Adolf Reich The Connoisseur Picture: Christie's |
Bendor Grosvenor has written about his recent experience at a panel on connoisseurship hosted by the Yale Centre for British Art. It's worth watching; he makes a rousing and comprehensive case for the value of connoisseurship. But he is too polite about the response by Tate Britain's Martin Myrone.
Myrone thinks that his critique of connoisseurship carries weight because as a curator of a national museum he acts on behalf of visitors, whereas dealers like Grosvenor are tainted by self-interest. It's a textbook example of the ad hominum fallacy, assuming that the truth of a statement can be established by the position of the speaker. Even if we assume Grosvenor to be utterly corrupt, his arguments stand or fall on their own terms because none of his claims about connoisseurship rested on his own authority. His case was made in universalisable and disinterested terms, self-consciously avoiding examples of his own connoisseurship.

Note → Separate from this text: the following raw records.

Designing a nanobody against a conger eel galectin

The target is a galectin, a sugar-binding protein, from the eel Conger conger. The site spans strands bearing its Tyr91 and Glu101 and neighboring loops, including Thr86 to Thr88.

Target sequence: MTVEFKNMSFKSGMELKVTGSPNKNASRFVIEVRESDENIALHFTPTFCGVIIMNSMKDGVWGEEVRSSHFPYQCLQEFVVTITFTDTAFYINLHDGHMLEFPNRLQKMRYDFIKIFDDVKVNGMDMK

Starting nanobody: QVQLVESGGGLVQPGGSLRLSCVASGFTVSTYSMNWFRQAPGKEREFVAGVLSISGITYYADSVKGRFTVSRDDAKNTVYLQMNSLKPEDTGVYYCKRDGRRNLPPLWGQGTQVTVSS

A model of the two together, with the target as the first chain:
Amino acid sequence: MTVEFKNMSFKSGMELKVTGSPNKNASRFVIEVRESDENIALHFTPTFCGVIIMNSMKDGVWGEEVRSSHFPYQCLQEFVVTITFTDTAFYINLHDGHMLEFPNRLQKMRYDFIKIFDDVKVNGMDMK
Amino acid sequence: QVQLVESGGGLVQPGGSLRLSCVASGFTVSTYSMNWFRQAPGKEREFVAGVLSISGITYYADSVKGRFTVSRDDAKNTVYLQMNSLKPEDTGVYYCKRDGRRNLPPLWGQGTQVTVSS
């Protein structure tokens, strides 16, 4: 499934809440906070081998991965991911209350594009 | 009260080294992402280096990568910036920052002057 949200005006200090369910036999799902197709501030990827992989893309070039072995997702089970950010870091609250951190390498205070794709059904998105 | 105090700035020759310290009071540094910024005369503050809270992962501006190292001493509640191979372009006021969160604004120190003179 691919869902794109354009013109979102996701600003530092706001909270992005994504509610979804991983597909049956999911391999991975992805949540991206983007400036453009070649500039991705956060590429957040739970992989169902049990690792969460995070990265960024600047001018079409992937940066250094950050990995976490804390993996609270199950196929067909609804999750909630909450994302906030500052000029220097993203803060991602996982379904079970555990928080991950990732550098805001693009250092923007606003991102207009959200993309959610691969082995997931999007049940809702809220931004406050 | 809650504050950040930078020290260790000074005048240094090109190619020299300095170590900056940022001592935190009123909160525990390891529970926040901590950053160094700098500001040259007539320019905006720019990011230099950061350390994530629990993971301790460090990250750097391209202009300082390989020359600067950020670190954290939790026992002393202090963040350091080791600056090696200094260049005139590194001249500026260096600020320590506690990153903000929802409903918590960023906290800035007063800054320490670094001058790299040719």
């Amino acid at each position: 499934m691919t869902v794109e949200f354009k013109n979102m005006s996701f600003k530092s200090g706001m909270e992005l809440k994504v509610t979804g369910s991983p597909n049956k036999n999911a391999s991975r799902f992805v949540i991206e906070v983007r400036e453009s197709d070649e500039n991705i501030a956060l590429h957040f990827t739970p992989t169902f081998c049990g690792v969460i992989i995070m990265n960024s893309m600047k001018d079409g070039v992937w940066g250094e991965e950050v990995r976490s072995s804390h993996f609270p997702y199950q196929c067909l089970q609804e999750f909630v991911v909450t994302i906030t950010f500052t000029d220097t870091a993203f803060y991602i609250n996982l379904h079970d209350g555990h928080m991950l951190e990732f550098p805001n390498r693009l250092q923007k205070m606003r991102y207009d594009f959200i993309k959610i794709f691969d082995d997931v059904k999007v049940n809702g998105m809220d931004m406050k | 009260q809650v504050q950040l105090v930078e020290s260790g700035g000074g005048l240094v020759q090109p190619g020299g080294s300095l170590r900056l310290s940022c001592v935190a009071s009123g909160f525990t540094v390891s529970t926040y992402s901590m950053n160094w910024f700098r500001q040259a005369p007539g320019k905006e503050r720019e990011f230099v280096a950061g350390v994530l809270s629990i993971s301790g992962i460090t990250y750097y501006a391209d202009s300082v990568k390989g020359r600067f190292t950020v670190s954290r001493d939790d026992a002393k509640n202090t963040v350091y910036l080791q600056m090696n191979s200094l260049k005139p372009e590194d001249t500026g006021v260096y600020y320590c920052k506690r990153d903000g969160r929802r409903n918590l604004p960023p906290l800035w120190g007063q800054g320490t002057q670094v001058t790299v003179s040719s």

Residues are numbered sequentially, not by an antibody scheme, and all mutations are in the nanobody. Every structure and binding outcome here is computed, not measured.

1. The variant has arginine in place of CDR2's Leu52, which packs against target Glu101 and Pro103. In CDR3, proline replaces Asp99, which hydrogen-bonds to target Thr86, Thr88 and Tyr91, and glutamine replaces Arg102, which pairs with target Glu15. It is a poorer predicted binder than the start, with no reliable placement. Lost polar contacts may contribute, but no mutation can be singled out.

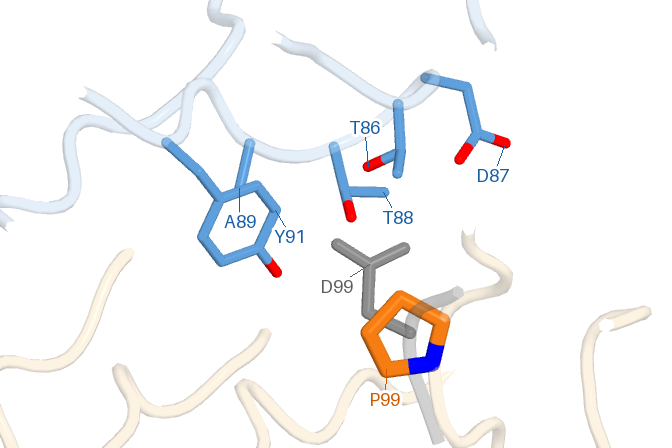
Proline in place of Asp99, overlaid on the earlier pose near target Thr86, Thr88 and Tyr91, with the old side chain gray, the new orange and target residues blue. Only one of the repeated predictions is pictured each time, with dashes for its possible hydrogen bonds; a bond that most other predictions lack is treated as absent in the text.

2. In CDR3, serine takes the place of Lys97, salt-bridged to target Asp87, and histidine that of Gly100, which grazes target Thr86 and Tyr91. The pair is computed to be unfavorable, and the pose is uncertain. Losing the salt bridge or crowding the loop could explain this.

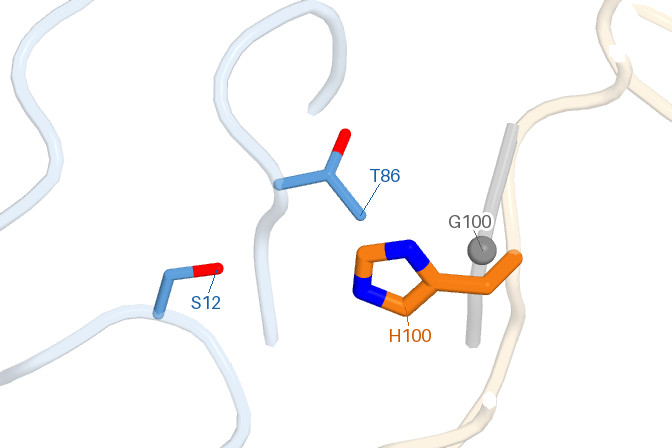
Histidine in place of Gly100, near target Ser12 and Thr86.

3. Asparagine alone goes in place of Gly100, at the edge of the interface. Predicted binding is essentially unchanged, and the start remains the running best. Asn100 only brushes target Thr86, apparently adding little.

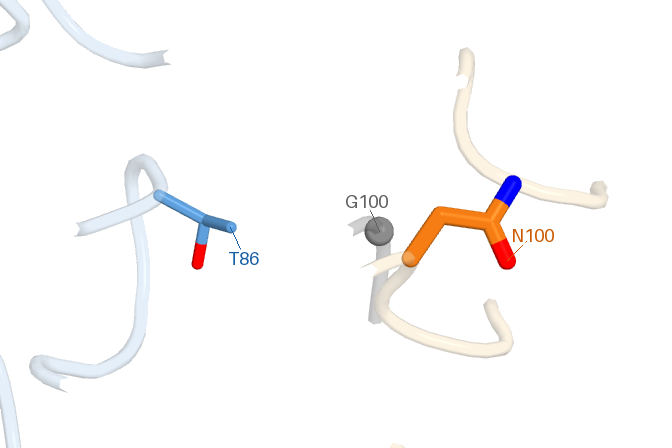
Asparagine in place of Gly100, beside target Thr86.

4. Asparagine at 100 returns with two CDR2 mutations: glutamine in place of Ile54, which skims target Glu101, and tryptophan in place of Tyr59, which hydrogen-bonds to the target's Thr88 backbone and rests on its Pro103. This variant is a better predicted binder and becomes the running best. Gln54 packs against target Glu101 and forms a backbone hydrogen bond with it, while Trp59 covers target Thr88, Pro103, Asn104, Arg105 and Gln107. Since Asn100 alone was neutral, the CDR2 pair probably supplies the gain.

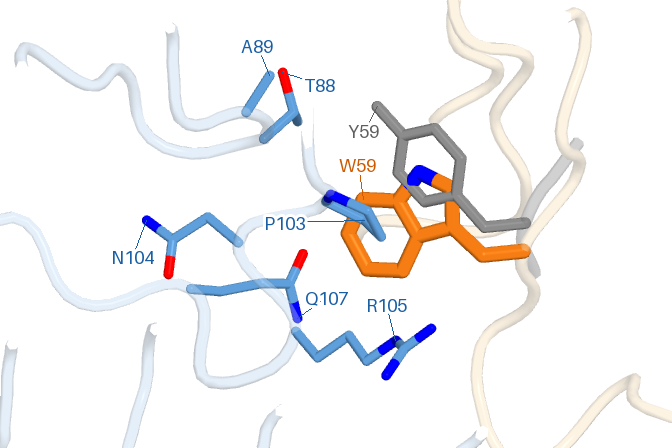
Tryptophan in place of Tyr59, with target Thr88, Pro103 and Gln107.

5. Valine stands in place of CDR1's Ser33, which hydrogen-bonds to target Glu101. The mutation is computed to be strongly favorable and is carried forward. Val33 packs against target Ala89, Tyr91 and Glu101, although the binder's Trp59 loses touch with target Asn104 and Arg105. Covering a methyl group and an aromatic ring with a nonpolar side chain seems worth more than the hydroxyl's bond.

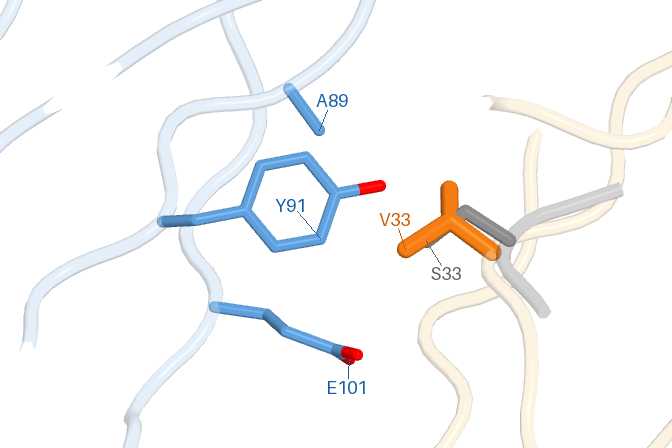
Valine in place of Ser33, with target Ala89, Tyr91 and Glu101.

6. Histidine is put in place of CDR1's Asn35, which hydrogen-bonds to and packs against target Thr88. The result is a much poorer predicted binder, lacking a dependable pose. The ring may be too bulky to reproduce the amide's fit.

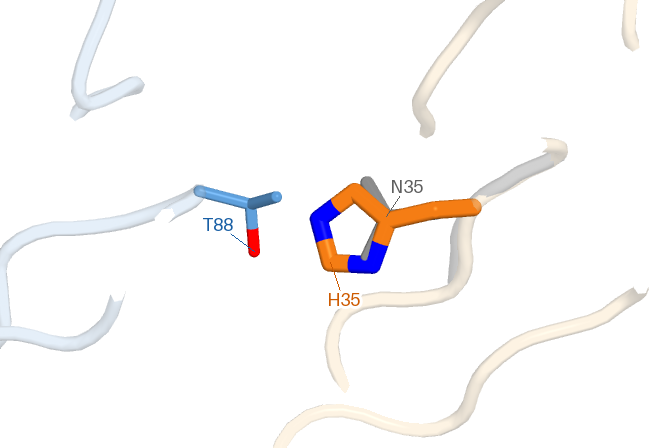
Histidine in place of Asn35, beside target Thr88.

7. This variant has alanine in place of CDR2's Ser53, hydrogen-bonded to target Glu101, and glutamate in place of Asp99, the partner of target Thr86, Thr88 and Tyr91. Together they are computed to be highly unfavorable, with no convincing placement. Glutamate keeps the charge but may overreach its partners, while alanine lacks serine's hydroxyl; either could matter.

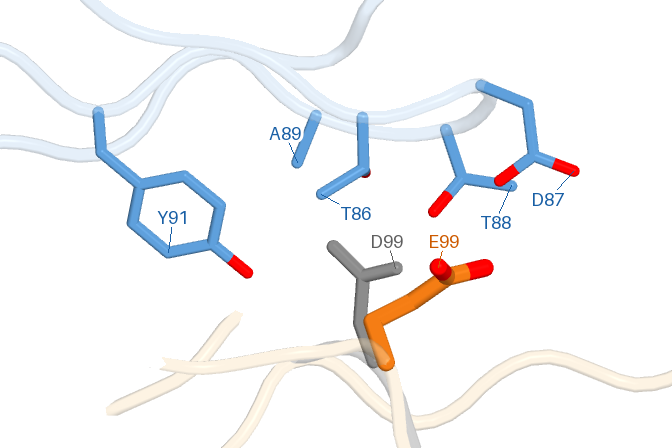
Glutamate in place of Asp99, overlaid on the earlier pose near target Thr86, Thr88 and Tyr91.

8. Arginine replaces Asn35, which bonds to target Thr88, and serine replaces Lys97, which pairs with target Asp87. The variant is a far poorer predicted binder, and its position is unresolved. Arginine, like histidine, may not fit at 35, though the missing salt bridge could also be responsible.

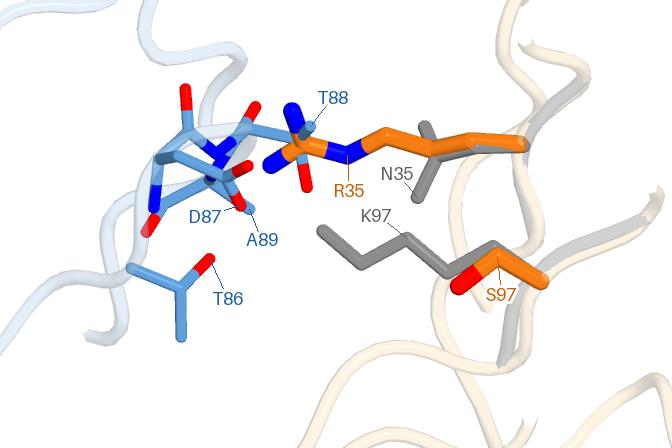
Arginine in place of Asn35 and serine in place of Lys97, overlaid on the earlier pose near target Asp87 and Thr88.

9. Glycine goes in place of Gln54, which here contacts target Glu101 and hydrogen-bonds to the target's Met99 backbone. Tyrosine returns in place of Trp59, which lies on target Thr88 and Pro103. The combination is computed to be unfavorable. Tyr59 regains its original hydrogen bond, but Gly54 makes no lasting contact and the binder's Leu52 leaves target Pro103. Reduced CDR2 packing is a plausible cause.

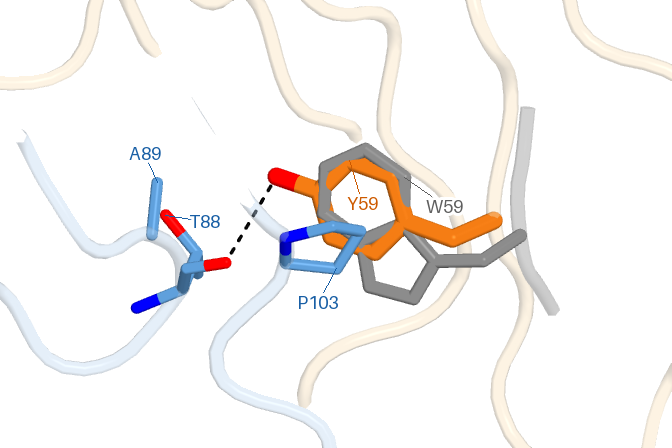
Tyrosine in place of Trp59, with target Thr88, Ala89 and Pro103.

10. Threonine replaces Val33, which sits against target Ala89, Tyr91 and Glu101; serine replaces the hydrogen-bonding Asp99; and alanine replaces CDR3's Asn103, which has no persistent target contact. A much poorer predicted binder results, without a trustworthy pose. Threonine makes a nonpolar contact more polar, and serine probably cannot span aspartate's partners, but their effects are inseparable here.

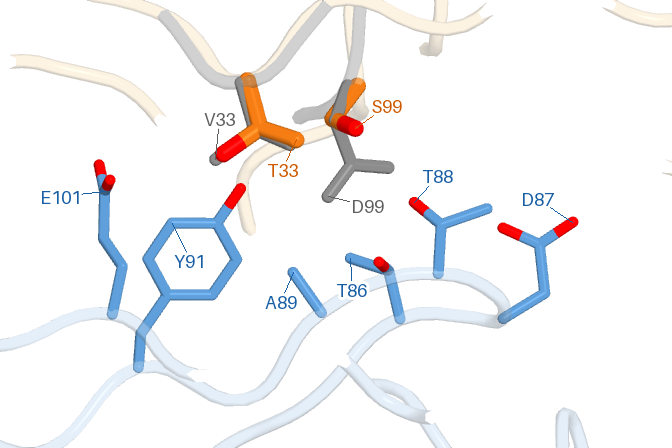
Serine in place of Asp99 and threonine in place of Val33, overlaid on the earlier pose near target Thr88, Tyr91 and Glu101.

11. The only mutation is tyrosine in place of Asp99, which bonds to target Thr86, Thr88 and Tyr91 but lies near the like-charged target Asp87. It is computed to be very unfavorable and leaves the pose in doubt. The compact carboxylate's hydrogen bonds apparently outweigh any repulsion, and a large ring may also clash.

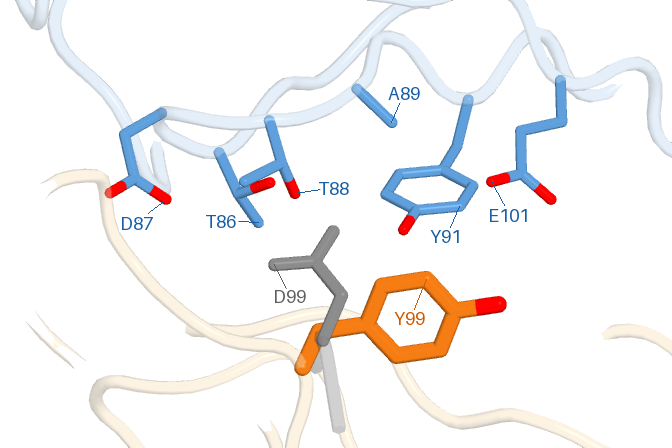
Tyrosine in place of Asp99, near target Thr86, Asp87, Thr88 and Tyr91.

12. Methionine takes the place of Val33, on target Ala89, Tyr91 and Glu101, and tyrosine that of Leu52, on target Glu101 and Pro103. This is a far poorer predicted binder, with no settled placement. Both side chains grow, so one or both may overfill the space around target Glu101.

It was Myrone's argument that invoked the authority of position. He claimed that as a civil servant he is imbued with a higher calling, and that he is a representative of the people. He is not making an argument that we can engage with, but rather demanding that we defer to his authority. That authority, which he exercises in our name, was not gained by popular vote, but because he managed to secure an immensely sought-after job in a competitive and politicised field. The language of his subsequent article in The Art Newspaper is telling, stating that 'numerous studies' back up his position, but citing none, and emphasising at every turn the difference between commercial interest and public interest (not always a contradiction).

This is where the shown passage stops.